Unsurprisingly the miracle of the library does take somewhat of a backseat as Delphine learns of the daily hardships and horrors the suburb’s residents face. It’s a harrowing tale of danger, deprivation, and starvation as the siege drags on for more than five years. Not content to reduce Daraya to rubble, the Syrian dictator stops any attempts to provide food or essentials, determined to quash the rebels.

There is a little repetition in the narrative of The Book Collectors of Daraya, but I found it well-written and readable. Minoui adds a personal perspective, sharing her experience of terror attacks in her home of Istanbul, and in Paris, and freely admits her bias. I think she treats those she speaks with sensitively, and it’s clear she believes that it’s important their story is told. I particularly appreciated the inclusion of photographs that show the library, the men whom Delphine introduces us to, and the streets of Daraya.

The Book Collectors of Daraya is as much about the Syrian civil war, and particularly the experience of the young men who established the library, as it is the library itself. Simultaneously heartbreaking and uplifting, this book speaks of grief, courage, resilience, humanity, and the power of books.
jazzy_dave: (bookish)
Michael Jacobs "Everything is Happening: Journey into a Painting" (Granta Books)





The story of a friendship is the frame for a dying man's life-lusting memoir, nested into his last travelling adventure in search of meaning inside a painting.
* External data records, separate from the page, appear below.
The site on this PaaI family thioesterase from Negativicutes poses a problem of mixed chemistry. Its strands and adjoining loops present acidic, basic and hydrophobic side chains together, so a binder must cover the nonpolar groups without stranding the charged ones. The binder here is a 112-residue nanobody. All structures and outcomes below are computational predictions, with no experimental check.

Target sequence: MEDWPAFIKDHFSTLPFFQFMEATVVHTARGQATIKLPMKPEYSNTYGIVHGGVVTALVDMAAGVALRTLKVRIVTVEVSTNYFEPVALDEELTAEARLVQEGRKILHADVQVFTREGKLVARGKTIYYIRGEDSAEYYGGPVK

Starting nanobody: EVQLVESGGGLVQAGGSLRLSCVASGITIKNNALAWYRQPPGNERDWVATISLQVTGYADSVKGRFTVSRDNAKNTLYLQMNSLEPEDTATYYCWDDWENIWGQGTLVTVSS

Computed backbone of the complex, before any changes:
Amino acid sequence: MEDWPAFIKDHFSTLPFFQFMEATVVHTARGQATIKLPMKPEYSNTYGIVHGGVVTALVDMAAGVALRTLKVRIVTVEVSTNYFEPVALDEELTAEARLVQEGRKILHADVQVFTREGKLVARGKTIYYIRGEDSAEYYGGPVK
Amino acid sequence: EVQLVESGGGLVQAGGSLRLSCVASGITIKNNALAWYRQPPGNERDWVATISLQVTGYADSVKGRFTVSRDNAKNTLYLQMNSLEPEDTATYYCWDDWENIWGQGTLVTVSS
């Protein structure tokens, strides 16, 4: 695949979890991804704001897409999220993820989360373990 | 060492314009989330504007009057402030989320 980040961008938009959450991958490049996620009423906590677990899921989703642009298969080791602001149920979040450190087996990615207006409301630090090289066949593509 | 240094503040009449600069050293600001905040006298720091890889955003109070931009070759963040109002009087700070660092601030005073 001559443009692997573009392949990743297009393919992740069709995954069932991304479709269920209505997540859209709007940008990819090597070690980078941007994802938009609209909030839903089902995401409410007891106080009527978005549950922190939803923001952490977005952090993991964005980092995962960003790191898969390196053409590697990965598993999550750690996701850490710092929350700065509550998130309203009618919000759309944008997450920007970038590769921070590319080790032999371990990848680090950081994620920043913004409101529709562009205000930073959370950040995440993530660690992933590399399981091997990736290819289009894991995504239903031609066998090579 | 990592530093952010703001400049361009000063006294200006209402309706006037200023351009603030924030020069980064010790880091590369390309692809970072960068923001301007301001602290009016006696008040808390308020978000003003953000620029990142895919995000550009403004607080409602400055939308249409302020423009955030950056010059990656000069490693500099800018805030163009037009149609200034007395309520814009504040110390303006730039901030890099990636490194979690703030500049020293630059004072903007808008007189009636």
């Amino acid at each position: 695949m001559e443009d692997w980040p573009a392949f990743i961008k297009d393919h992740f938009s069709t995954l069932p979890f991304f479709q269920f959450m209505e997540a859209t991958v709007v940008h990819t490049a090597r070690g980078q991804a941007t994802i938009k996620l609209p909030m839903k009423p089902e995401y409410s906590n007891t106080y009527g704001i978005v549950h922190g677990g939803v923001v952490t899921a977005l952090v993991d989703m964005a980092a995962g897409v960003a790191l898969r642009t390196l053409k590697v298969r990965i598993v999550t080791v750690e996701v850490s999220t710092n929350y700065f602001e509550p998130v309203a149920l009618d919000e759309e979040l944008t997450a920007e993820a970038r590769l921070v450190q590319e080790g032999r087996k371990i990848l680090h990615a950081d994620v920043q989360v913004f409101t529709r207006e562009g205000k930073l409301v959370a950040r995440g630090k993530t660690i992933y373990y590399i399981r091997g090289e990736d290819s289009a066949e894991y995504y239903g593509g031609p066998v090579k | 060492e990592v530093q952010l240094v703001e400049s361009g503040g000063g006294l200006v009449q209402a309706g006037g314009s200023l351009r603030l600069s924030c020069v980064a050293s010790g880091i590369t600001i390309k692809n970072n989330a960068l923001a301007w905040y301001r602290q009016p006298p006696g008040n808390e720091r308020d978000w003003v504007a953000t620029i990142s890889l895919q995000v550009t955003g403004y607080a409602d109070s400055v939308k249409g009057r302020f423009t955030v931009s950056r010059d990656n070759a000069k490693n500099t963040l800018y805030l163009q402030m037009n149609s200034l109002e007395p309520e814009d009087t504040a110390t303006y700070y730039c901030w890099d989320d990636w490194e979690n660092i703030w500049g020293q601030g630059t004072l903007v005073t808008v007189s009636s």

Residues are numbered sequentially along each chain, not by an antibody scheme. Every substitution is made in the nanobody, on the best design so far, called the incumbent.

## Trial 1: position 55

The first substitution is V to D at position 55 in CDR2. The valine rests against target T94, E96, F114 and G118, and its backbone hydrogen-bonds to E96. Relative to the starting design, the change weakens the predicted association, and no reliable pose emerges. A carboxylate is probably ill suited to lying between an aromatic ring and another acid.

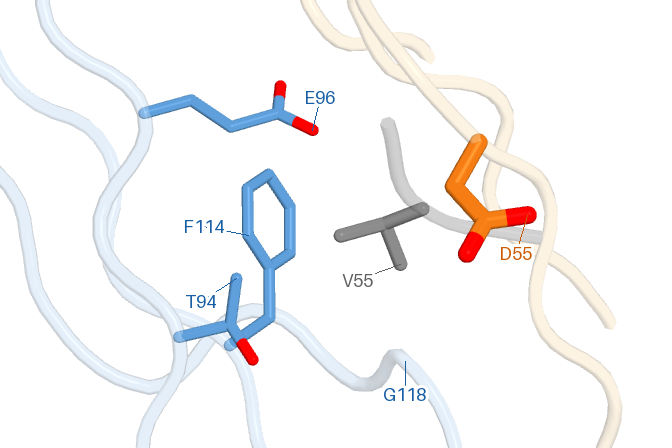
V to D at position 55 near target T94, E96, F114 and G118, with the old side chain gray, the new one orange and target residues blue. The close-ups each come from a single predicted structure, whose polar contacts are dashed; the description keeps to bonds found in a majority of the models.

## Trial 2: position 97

The narration of a life-long obsession becomes a mystery investigation, truncated by death and touchingly completed by the author's best friend, and at the same time reaches the worlds of politics and philosophy, through the recalling of the Civil War in Spain, through loving memories of Anthony Blunt as a great teacher and as a scapegoat of philistine nationalism, and through an attempt at defining the nature of art as life, far from the "sunless" arid interpretations of the academic currents Jacobs encountered during his studies as art historian. By the way, his brief treatment of the way his peers have misunderstood Foucault is a pearl of concision and hilarious in its own way.
A book bursting with love - for art, for friends, for freedom of thought and interpretation, for Spain, Italy and South America, for people. I guess it will stay with me more than I thought it would.

EDIT: I left out the book's many shortcomings, such as the self-consciously embarrassed elitism of the Oxbridge alumni condemning the mass tourism that is nothing else than a side effect of accessibility of art, well, you know, to the masses; or the incredible provincialism of the British intellectual élites in the way they still live the Mediterranean as exotic dreamland without ever really engaging with it. There is a description of the crisis, the corruption scandals in Spain and of the Indignados protests that may look as politically conscious, but betrays a substantial hauteur, with Jacobs shaking his head at the plight of the protesting masses before proceeding to a luxurious cocktail on a rooftop bar with a curator quite on the aristocratic side of Spanish society. Vulliamy's remark, in the coda, that his liberally Marxist friend brought the rage of the protesting masses with him inside the museum for a while, well, that would be comical if it were not infuriating.

However grating, though, these shortcomings don't subtract from the general tone of honesty of the book; instead, seem to contribute to it. Imperfect as everybody else, these two men are not afraid to expose themselves for whom they truly are in the interest of a better understanding of art and of its meaning and appreciated that more than I would have a rigorously correct analysis devoid of interior truth.